(Records contained in a dataset)
□ □ □ □ □ □ □
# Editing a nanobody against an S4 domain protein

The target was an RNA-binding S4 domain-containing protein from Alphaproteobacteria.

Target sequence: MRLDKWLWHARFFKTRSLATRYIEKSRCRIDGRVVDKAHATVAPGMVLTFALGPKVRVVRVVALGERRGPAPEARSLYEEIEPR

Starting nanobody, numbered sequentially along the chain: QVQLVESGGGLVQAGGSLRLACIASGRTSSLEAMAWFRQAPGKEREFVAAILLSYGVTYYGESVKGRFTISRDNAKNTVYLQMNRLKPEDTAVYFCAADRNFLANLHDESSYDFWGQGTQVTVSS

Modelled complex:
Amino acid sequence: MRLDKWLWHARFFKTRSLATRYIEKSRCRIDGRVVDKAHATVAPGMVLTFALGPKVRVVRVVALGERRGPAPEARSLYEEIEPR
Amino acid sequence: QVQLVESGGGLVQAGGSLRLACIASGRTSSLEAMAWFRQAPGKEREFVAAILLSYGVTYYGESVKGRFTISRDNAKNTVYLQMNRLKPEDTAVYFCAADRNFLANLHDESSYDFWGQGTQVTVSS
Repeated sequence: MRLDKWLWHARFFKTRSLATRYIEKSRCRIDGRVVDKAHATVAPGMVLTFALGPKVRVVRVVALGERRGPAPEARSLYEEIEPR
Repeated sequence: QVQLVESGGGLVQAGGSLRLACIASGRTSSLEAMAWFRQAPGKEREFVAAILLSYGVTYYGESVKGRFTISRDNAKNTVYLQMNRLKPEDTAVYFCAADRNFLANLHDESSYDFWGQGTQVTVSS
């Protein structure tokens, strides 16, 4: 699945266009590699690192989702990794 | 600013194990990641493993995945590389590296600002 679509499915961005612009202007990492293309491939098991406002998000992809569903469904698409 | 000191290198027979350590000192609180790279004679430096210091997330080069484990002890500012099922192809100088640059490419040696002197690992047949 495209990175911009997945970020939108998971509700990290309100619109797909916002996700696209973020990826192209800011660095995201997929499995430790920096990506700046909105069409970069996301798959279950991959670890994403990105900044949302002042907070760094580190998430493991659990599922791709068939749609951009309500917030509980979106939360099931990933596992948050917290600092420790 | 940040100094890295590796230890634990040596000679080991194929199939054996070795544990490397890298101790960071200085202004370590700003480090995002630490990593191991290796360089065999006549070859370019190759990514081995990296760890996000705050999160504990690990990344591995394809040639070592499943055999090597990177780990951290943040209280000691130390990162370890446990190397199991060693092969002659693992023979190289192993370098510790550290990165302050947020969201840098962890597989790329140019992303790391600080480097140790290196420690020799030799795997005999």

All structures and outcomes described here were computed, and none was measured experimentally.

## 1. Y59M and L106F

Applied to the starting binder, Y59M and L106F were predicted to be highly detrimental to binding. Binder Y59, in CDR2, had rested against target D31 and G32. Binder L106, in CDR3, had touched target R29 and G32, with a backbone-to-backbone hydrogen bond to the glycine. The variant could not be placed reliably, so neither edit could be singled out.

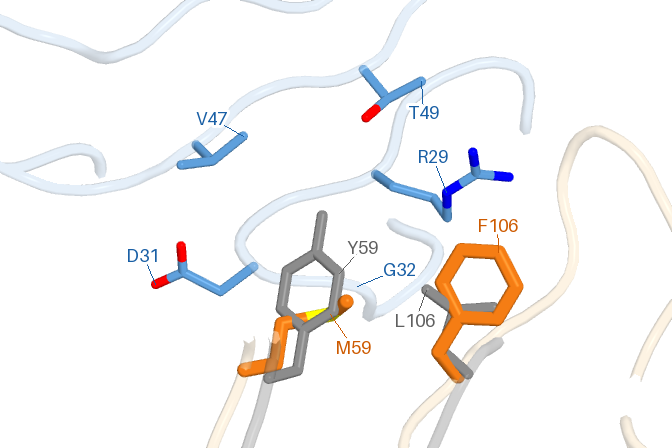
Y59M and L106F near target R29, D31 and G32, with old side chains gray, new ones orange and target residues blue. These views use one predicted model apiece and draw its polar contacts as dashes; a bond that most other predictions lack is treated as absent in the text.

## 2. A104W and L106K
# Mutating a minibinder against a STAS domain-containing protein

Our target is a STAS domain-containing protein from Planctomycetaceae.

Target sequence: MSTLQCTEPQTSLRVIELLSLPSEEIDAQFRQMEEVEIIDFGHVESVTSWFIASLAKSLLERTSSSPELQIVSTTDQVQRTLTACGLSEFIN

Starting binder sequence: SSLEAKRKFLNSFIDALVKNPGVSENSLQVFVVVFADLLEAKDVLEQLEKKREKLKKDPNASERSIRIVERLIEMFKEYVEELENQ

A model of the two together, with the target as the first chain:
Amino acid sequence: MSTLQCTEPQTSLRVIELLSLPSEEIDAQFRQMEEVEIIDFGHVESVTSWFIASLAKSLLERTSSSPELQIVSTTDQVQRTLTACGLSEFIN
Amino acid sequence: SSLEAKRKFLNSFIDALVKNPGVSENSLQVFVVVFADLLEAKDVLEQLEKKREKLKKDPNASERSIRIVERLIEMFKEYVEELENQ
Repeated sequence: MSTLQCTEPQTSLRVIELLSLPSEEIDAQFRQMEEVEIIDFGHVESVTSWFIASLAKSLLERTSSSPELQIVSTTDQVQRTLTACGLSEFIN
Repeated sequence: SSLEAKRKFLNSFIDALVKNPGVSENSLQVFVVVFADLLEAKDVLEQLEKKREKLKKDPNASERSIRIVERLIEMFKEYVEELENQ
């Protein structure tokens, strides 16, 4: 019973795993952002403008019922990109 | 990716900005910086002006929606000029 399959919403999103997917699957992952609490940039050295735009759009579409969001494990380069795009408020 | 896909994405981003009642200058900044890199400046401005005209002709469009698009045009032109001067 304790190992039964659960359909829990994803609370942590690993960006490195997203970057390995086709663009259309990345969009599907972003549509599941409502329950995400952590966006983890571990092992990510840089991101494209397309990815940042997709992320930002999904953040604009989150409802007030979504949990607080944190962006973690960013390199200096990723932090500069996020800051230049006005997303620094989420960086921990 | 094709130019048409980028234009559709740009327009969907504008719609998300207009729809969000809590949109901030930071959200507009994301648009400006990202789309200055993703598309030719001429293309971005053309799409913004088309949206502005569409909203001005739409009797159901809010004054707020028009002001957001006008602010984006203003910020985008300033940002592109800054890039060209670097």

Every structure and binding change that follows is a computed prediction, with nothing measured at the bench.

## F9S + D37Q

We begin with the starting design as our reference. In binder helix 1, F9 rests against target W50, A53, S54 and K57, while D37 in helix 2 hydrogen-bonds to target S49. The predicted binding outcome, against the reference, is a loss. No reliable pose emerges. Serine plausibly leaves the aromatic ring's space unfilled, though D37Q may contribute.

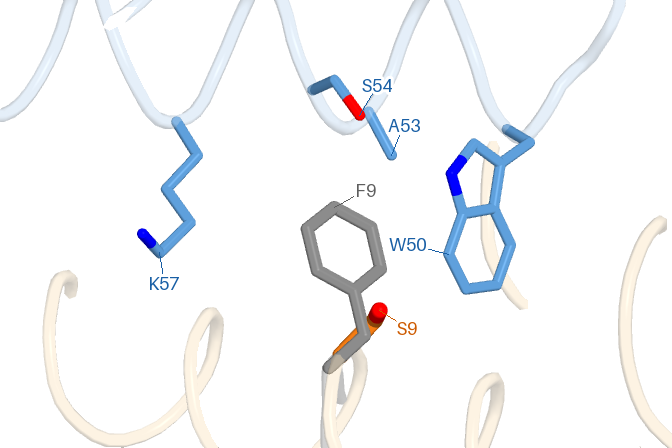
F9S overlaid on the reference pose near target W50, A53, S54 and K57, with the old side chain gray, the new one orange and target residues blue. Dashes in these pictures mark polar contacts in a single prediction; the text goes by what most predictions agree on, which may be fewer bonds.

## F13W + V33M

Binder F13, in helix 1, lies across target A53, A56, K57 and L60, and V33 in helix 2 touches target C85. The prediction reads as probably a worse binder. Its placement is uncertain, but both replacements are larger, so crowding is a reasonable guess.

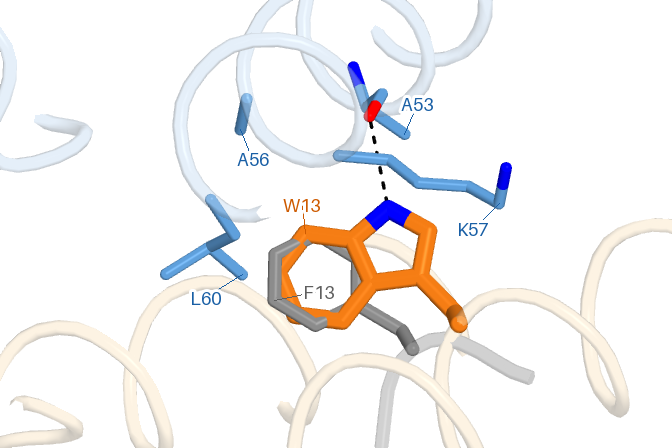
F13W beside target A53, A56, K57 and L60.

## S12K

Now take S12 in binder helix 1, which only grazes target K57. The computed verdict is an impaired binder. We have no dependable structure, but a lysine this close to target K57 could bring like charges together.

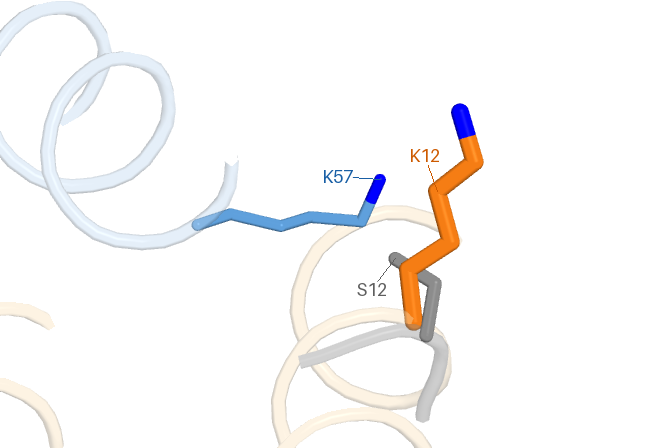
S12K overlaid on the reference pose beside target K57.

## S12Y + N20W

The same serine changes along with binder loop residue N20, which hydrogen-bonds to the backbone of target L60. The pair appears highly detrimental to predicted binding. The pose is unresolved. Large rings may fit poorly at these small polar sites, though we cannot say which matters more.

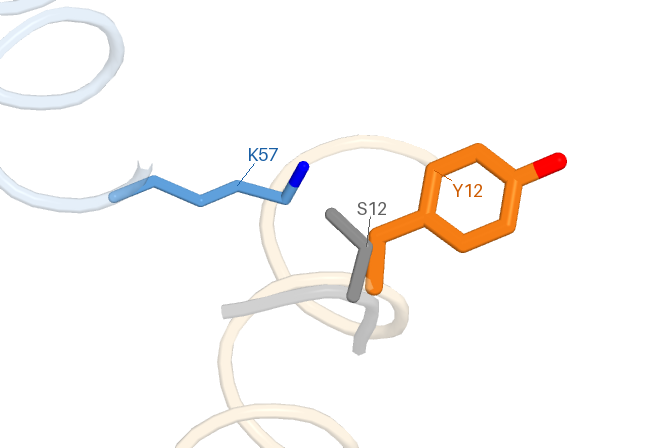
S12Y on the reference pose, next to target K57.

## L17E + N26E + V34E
□ □ □ □ □ □ □
WORK TO COMPLETE => Look above for the line holding "Every structure and" and the line holding "## F9S + D37Q". Retype both, and every line between them, word for word and nothing else.

RESPONSE TO THE TASK =>
Every structure and binding change that follows is a computed prediction, with nothing measured at the bench.

## F9S + D37Q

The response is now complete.